Undici metri. È la distanza tra il dischetto e la porta, il margine tra l’essere protagonista della vittoria o immagine della sconfitta. Sono quelli che Cristiano Ronaldo non ha potuto percorrere, ieri sera nella finale tra Napoli e Juventus. Per essere l’uomo dell’ultimo rigore. Quello decisivo, se ci si arriva. Come nel 2012, all’Olimpico gli è andata male. A differenza del 2016, quando si prese la copertina della finale di Champions League. 

Voleva firmare la vittoria. CR7 è così, inutile nascondersi. Tutto o niente. Di solito tutto, va detta la verità: non sarà una finale di Coppa Italia (la seconda persa in carriera, però) a cambiare il palmarès di uno dei calciatori più straordinari di tutti i tempi. Il lusitano cinque volte Pallone d’Oro è il catalizzatore, delle attenzioni, del gioco, dei gol: la Juve lo ha accettato, anche ben volentieri, nel momento in cui ha scelto di puntare sul 7 del Real Madrid e farne il colpo del secolo, almeno in Italia. Contro gli azzurri, voleva essere lui, ancora una volta, a mettere il sigillo finale. A fare del trofeo la coppa di Ronaldo, prima ancora che della Juventus.

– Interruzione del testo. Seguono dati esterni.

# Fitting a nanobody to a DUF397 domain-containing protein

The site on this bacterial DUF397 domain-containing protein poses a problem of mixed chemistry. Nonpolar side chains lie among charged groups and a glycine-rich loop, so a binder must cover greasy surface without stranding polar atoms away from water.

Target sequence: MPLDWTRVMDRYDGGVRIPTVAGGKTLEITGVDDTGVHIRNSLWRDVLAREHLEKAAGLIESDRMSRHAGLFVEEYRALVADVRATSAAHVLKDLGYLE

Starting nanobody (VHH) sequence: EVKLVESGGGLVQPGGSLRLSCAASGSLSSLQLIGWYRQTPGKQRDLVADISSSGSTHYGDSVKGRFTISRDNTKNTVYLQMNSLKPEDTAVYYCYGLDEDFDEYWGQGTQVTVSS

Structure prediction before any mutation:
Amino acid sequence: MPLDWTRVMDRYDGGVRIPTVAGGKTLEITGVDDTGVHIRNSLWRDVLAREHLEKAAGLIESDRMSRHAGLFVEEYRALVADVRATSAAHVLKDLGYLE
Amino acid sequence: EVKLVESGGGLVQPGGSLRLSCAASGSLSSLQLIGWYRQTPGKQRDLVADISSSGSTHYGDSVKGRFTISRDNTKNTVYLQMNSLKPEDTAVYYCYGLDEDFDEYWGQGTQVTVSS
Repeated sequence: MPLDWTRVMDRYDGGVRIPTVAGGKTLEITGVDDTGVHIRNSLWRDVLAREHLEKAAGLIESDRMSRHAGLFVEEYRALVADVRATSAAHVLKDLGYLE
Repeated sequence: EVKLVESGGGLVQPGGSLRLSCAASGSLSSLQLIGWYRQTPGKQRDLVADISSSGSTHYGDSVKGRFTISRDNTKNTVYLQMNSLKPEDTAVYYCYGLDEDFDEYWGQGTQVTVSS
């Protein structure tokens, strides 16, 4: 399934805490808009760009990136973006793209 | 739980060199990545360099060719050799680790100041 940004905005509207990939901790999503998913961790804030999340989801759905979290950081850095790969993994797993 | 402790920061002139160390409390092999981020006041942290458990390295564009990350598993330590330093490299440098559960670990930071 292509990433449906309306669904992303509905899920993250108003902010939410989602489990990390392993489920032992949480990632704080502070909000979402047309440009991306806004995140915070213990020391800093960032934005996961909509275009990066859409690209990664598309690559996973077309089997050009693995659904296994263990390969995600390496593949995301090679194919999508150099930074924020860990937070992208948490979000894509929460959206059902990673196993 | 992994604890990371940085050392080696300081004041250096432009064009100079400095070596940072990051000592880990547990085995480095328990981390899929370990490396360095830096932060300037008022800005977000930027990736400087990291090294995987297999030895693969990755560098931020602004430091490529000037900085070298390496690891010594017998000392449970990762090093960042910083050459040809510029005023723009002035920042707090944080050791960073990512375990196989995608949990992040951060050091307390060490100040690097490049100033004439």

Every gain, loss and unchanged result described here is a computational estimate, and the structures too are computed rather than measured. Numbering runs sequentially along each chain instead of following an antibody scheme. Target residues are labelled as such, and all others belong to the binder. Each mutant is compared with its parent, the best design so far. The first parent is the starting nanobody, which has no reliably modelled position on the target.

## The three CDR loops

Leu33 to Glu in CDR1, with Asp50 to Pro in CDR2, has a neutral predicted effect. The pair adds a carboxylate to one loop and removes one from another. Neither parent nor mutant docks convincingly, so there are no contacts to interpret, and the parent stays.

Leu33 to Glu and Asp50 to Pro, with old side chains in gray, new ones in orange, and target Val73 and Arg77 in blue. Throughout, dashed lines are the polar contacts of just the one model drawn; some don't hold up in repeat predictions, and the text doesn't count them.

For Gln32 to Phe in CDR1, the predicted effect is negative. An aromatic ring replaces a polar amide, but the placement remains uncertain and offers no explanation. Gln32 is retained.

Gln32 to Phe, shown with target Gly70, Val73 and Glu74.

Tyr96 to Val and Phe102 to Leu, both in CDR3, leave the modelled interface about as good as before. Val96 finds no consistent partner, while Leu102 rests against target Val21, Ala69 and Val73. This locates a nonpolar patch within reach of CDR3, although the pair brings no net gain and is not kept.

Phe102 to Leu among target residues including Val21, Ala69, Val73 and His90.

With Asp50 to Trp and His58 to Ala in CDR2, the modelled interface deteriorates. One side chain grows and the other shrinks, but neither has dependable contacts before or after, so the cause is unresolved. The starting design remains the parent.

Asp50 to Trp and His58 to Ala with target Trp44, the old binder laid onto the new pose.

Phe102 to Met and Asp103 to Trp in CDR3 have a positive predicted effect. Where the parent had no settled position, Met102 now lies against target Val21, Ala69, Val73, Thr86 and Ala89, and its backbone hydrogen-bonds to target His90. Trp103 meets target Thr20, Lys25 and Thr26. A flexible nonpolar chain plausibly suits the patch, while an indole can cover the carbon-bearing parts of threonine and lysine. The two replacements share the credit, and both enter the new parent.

Invece scompare nella sconfitta. A conti fatti, però, Cristiano Ronaldo non c’è. Assente nella breve e sfortunata (per i bianconeri, ovvio) lotteria dei rigori. Perché l’ultimo è decisivo, a patto di batterlo. Questione annosa, il dibattito è ampio e variegato, dai campetti di calcetto alle finali dei mondiali: nel 2006, Lippi mandò per primi i più bravi, per esempio. Ultimo rigore o no, il punto è che comunque CR7 vi si sarebbe avvicinato dopo una partita in cui è stato attore non protagonista e non certo dei migliori: ha tirato sì, ma quasi mai rendendosi pericoloso. Ha toccato 48 palloni: tra i titolari, soltanto Buffon e Matuidi hanno “giocato” meno nelle fila della Vecchia Signora. Per i verdetti è presto: siamo solo alla seconda partita del calcio Covid. Ma non sempre si è decisivi tirando la stoccata finale.